2. Make sure your name fits the person’s age. Patricia, Barbara and Sheila, for instance, were very popular in the Thirties and Forties, but they’ve gone out of fashion.  And how many eighty year old Kylies or Tegans do you know? Exactly. If you need ideas, there’s plenty of information online about top boys’ and girls’ names in a particular year of birth.

3.  Try not to have too many names beginning with the same letter, as this can become confusing for the reader. Also, read all your names out loud once you’ve picked them. I once had to change someone’s name at the last minute, because I realised that it sounded too similar to someone else’s. This is especially important if your novel is to be made into an audio book.

4. Try alliterative initials if you want a character to be really memorable. This works particularly well with children’s books, think Bilbo Baggins and Rowena Ravenclaw, but use sparingly in adult fiction or you’ll risk irritating your readers.

5. Try to avoid unpronounceable names, unless it’s intentional. I once called a female character ‘Persephone’ precisely because it’s so unusual. The other characters kept mispronouncing the name in different ways and winding her up, which provided lots of comic scope.  

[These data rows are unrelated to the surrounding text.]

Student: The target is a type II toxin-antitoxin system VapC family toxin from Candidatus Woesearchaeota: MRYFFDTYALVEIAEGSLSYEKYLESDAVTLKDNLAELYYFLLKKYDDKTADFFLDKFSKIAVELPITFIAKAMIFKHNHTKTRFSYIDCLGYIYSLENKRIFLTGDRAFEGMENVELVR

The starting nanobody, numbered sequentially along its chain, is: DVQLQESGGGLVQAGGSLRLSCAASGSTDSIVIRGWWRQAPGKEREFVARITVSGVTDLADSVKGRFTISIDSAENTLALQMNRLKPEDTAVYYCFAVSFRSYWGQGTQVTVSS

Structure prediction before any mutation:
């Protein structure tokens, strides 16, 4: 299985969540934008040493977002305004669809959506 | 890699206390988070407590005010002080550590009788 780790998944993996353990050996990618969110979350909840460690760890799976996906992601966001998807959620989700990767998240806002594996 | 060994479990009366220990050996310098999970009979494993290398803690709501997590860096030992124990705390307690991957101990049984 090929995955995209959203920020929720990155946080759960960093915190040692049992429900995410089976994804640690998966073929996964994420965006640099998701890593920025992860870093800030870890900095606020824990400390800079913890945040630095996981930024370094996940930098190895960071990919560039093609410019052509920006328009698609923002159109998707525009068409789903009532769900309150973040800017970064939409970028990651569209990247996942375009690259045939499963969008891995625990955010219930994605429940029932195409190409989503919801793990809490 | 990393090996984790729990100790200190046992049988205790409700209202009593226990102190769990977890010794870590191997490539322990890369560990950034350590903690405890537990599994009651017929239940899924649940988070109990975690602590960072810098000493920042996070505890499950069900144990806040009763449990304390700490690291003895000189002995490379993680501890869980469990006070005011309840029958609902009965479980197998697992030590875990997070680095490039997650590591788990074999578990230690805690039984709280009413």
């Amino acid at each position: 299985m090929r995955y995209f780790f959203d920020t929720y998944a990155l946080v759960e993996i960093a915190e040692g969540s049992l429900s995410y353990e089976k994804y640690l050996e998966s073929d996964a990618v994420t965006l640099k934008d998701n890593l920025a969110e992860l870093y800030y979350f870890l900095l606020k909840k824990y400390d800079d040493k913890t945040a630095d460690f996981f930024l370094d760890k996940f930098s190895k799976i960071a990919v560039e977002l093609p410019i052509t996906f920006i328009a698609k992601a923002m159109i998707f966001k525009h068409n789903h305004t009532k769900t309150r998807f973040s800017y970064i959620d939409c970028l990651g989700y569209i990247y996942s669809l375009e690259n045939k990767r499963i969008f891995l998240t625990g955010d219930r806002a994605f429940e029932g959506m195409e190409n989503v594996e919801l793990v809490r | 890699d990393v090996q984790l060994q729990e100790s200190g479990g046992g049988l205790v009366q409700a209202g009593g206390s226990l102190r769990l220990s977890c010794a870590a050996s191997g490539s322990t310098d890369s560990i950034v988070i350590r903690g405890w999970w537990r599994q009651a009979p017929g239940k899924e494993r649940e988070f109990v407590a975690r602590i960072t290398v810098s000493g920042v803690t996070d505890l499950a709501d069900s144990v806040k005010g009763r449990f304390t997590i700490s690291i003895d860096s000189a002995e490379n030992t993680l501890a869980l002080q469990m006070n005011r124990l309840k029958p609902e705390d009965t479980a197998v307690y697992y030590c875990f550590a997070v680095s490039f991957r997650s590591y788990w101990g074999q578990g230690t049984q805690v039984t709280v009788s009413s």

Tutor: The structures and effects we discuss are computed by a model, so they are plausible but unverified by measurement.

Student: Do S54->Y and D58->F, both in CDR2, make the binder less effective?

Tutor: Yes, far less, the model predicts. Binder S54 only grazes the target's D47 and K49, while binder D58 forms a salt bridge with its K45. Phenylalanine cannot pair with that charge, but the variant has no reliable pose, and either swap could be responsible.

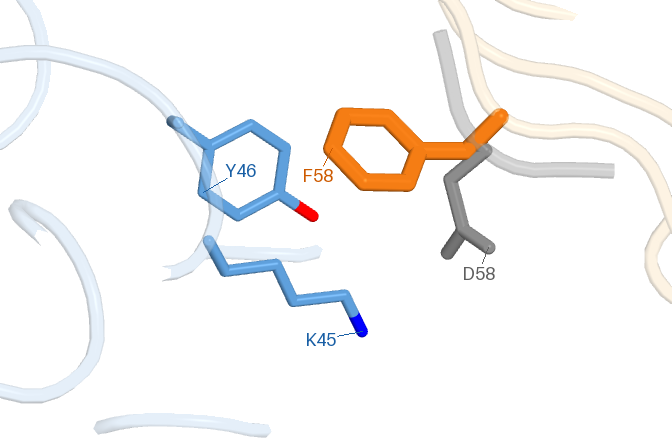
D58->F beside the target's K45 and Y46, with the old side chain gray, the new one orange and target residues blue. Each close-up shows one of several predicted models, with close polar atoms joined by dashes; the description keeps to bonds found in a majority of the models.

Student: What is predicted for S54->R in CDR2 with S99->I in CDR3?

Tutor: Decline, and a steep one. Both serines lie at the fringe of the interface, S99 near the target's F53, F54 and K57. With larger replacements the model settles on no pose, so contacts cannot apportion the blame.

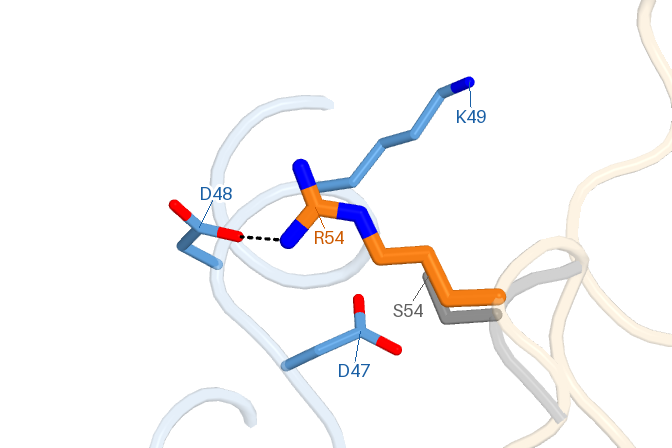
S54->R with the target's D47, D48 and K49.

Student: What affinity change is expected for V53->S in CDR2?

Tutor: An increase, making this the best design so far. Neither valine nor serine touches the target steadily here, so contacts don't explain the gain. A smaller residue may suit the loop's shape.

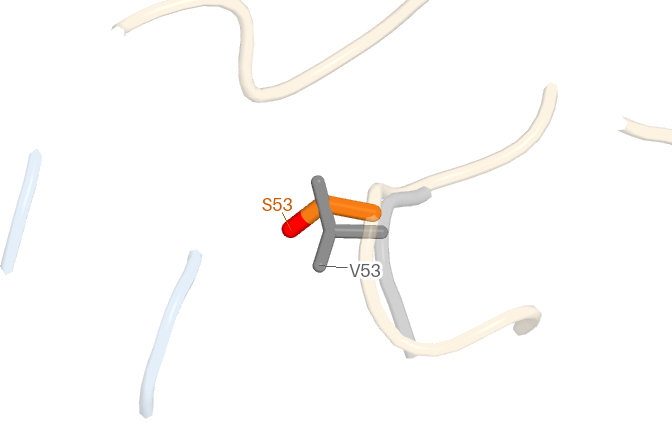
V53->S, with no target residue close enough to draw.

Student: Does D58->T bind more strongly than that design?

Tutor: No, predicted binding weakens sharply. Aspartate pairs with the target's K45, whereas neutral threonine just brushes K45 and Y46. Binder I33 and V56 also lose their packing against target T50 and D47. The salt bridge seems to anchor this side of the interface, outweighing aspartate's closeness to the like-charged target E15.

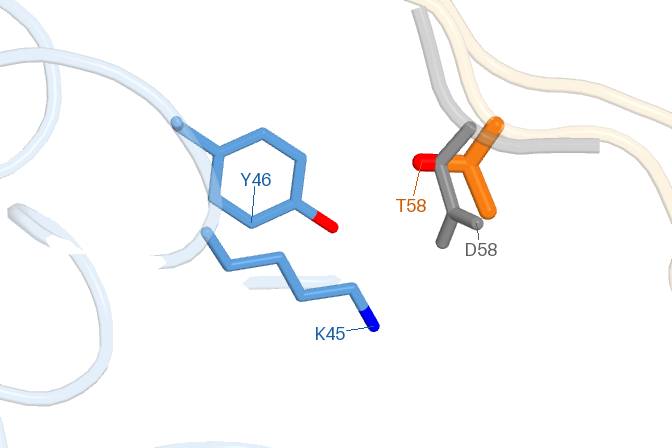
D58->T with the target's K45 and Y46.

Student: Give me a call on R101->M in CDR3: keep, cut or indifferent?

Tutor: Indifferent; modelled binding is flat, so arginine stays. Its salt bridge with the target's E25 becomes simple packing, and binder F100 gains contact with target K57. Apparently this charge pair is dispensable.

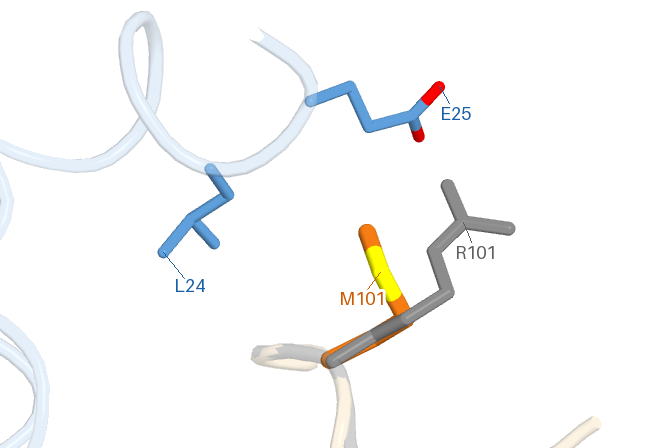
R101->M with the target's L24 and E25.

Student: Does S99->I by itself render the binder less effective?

Thank you so much Emma for this interesting post. I completely agree about not having too many names beginning with the same letter,  I've read some books where I've been very confused the whole time for just that reason.

Bramble Challoner has had a very normal upbringing. She lives in a semi in the suburbs of London with her parents and works at the call centre down the road. She still goes out with the boy she met at school. At weekends they stay in and watch films on the telly and sometimes hold hands. Bramble is dying for an adventure.
So when her very grand grandfather, Lord Penrose, dies, leaving his huge, rambling house in Cornwall to her, Bramble packs her bags immediately, dragging along her best friend Katie. The sleepy village of Tremarnock had better be ready for its newest residents...

About Emma

Emma Burstall was a newspaper journalist in Devon and Cornwall before becoming a full time author. Tremarnock, the first novel in her series set in a delightful Cornish village, was published in 2015 and became a top-10 bestseller.